Tschechow hinter verschlossener Tür
ARGEkultur / THEATER PANOPTIKUM
17/06/13 "Dem Russen ist ein künstlerischer Hausverstand angeboren!" So Arturas Valudskis, der damit am Freitagabend (14.6.) alle Lacher auf seiner Seite hatte. Die Premiere von "Großartige Geschichten über fast nichts" überraschte und gefiel: Kurzatmig, lebendig und alles andere als banal sind Erzählungen von Anton Tschechow über "fast nichts" umgesetzt.
Von Oliwia Blender
Der Autor jedenfalls hatte das Glück, bestens mit (angeborenem) Schreibtalent ausgestattet worden zu sein. Fast jeder Theatermensch träumt im Verlauf seiner Schaffensphase davon, sich mit einem Tschechow Stück auseinandersetzen zu dürfen. Deshalb wundert es auch nicht, dass sich die Qualität und Tiefgründigkeit der zum Kanon der Weltliteratur gehörenden Literatur, auch in seinen Kurzgeschichten spiegelt. Bekanntlich ist es dennoch eine Kunst für sich, nichtdramatische Texte auf die Bühne zu bringen. Das Theater Panoptikum entwickelt eine magische Atmosphäre, mit hypnotisierender Wirkung. Spärlich mit einem Tisch, zwei Stühlen (jeweils auch in Miniaturausgabe) und einer schwarzen Tür ausgestattet, leistet die Illusionskunst "Bühnenbild" volle Überzeugungskraft.
Schreibmaschinen-Geklimpere hinter der Tür gibt mehr als nur den Rhythmus an.
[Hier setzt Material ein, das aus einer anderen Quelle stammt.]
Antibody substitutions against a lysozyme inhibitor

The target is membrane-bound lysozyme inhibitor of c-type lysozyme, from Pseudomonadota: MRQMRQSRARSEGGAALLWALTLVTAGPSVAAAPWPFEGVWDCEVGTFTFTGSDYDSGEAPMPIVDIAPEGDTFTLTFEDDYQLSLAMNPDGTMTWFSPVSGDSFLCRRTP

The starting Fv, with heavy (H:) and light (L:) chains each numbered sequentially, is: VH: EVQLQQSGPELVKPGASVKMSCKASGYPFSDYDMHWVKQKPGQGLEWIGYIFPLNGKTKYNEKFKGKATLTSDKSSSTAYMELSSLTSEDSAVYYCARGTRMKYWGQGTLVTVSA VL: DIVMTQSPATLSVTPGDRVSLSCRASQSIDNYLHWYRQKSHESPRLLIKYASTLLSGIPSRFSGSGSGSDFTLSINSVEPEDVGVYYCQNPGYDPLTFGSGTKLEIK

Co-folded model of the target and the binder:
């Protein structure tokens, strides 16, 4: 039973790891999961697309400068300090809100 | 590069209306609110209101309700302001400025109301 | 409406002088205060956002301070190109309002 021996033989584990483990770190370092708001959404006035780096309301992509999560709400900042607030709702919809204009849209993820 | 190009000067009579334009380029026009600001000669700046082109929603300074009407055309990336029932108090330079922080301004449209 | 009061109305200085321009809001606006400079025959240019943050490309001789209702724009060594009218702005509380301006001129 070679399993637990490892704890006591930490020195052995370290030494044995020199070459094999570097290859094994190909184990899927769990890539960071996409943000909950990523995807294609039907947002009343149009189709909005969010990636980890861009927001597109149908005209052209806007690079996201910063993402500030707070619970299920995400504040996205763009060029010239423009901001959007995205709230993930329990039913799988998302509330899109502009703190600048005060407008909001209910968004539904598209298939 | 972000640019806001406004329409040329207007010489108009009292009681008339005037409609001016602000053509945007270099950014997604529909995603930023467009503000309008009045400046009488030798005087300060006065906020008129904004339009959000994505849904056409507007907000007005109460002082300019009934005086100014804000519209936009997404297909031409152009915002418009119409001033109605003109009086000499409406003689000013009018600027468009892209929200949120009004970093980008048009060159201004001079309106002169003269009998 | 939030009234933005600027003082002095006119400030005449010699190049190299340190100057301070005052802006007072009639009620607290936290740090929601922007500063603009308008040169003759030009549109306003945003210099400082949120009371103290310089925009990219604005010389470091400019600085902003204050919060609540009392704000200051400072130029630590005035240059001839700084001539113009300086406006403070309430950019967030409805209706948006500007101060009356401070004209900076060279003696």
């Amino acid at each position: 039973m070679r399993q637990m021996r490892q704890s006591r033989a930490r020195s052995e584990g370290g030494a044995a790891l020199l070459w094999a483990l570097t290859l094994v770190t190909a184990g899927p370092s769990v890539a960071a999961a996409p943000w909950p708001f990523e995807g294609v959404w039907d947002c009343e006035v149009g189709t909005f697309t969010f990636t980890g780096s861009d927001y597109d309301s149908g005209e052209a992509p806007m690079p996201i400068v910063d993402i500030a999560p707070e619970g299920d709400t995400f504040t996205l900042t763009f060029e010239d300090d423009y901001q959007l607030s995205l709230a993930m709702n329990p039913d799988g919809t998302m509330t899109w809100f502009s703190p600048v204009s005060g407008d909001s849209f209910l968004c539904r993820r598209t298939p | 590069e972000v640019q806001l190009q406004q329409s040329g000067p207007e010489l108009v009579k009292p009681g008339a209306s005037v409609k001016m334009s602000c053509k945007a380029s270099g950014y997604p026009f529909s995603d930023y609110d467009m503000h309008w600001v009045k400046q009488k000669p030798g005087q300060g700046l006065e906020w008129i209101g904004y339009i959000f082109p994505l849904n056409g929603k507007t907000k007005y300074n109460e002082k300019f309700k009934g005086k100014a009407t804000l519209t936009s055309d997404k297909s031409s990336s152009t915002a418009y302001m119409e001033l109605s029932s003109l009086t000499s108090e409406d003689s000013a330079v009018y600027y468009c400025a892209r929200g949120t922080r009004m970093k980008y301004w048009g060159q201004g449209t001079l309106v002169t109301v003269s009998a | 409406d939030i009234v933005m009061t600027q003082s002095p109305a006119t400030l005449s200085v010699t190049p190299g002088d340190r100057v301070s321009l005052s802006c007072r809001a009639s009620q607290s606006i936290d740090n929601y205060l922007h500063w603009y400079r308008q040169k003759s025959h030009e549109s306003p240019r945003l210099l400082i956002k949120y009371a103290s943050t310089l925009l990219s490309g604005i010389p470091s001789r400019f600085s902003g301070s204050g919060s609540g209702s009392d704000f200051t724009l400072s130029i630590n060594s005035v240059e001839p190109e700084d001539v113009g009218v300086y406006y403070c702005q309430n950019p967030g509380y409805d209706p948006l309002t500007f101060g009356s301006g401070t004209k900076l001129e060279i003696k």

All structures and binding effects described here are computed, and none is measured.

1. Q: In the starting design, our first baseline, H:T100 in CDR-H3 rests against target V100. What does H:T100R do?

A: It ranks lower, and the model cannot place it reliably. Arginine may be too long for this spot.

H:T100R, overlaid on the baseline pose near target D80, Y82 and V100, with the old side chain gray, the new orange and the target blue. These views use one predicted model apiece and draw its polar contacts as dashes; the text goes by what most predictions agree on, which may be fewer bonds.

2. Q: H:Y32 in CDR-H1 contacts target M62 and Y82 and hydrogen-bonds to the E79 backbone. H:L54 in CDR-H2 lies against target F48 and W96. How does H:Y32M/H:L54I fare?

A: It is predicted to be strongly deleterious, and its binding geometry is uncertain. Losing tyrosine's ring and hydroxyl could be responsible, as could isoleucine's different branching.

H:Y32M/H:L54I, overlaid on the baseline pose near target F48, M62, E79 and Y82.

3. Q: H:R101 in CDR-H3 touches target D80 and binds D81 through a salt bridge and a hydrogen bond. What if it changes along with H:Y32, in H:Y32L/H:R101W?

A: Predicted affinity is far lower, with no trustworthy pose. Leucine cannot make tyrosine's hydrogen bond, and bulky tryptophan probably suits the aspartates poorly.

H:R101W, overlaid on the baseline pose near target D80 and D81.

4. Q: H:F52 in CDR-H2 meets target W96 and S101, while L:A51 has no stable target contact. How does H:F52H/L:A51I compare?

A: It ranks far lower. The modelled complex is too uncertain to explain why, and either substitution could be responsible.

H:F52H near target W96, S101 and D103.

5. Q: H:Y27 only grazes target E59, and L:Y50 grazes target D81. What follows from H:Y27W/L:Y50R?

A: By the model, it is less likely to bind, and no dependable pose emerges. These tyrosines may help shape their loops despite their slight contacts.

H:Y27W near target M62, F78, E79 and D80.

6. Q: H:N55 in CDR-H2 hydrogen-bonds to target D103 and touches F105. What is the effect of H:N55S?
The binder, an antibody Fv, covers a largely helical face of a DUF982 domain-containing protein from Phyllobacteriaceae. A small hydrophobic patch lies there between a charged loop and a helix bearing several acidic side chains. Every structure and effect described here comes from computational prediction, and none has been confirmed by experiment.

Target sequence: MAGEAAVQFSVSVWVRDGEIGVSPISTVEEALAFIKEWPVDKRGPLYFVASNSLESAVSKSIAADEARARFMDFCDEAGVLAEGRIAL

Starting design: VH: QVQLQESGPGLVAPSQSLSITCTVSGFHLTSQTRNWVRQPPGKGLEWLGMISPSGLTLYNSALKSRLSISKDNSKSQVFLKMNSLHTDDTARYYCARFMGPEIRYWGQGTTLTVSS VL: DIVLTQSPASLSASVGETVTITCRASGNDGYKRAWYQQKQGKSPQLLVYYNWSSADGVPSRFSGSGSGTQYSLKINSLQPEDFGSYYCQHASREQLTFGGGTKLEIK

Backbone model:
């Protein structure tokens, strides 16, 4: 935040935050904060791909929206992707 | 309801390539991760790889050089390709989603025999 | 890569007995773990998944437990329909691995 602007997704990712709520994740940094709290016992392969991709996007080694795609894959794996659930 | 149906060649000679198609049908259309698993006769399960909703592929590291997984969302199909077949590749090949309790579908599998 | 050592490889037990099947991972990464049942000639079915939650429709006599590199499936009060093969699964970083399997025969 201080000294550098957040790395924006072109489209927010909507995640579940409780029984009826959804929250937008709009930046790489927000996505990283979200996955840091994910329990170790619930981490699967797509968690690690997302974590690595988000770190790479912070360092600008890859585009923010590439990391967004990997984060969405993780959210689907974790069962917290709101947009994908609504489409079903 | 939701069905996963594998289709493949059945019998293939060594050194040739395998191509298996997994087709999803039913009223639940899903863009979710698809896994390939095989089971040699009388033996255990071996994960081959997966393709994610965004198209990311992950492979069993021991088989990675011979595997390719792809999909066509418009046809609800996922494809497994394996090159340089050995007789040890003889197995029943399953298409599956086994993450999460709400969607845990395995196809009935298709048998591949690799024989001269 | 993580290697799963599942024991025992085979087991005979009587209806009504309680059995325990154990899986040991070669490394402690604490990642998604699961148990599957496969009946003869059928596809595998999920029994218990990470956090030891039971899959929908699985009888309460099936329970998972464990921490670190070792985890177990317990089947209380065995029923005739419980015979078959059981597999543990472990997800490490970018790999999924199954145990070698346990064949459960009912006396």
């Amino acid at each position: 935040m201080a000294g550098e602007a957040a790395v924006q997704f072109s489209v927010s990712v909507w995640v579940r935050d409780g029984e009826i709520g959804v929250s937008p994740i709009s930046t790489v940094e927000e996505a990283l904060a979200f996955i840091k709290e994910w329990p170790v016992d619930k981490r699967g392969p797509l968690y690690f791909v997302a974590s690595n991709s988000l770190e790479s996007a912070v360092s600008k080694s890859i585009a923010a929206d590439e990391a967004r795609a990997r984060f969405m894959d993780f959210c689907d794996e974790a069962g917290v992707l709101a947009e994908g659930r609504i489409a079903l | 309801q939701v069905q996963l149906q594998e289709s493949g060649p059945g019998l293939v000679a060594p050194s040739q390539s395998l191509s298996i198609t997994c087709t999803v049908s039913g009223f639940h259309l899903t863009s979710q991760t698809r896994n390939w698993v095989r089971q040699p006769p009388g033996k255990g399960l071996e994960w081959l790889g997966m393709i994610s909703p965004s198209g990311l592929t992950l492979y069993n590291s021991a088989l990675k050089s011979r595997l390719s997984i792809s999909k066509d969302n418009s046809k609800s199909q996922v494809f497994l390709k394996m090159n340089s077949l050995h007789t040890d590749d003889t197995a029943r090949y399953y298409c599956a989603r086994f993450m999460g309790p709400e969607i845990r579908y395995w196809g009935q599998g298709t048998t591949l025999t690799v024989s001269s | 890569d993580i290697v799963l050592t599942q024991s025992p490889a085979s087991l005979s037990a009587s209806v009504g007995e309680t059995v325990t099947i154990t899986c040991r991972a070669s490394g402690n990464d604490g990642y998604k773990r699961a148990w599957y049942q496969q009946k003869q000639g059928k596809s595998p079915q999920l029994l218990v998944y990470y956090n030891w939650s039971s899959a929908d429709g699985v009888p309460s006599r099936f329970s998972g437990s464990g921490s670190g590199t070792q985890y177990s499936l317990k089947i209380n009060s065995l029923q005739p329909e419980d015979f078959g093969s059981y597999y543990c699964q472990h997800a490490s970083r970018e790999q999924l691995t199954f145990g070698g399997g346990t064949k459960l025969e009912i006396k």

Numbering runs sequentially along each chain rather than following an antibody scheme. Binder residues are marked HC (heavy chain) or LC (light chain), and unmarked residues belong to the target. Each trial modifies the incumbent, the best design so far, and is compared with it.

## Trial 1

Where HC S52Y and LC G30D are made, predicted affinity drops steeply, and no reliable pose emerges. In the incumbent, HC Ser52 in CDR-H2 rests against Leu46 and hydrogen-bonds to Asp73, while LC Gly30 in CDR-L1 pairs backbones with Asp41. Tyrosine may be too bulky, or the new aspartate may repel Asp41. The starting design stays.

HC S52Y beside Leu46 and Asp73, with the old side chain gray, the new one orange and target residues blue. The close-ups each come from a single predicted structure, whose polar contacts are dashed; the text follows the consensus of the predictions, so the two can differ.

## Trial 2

Vielmehr überkommt einen die Idee, niemand Geringerer als Tschechow selbst, sitze dahinter. Und wir Zuschauer lauschen der Entstehung des Textes gleichermaßen, wie auch der szenischen Darstellung der einzelnen Sätze, die sich willkürlich und unaufhaltsam zu Handlungen und Situationen weiterentwickeln. Gerda Gratzer, Frau mit Hut, trägt zur heiteren Stimmung des Publikums bei, sie probiert sich an einem kleinen Tischpiano an einem Werk Schumanns. Mehr als nur einmal wird sie dazu von ihrem Lehrer (großartig gespielt von Jan Hutter) gedrängt. In seinen Augen ein bemitleidenswerter Fall. Das Scheitern aufgrund von fehlendem "Nährboden für die Kunst" sei vorprogrammiert. Trotz aller Absurdität und Komik erfährt man so einiges über die Gepflogenheiten und Reibungspunkte in der Gesellschaft zum Ende des 19. Jahrhunderts hin.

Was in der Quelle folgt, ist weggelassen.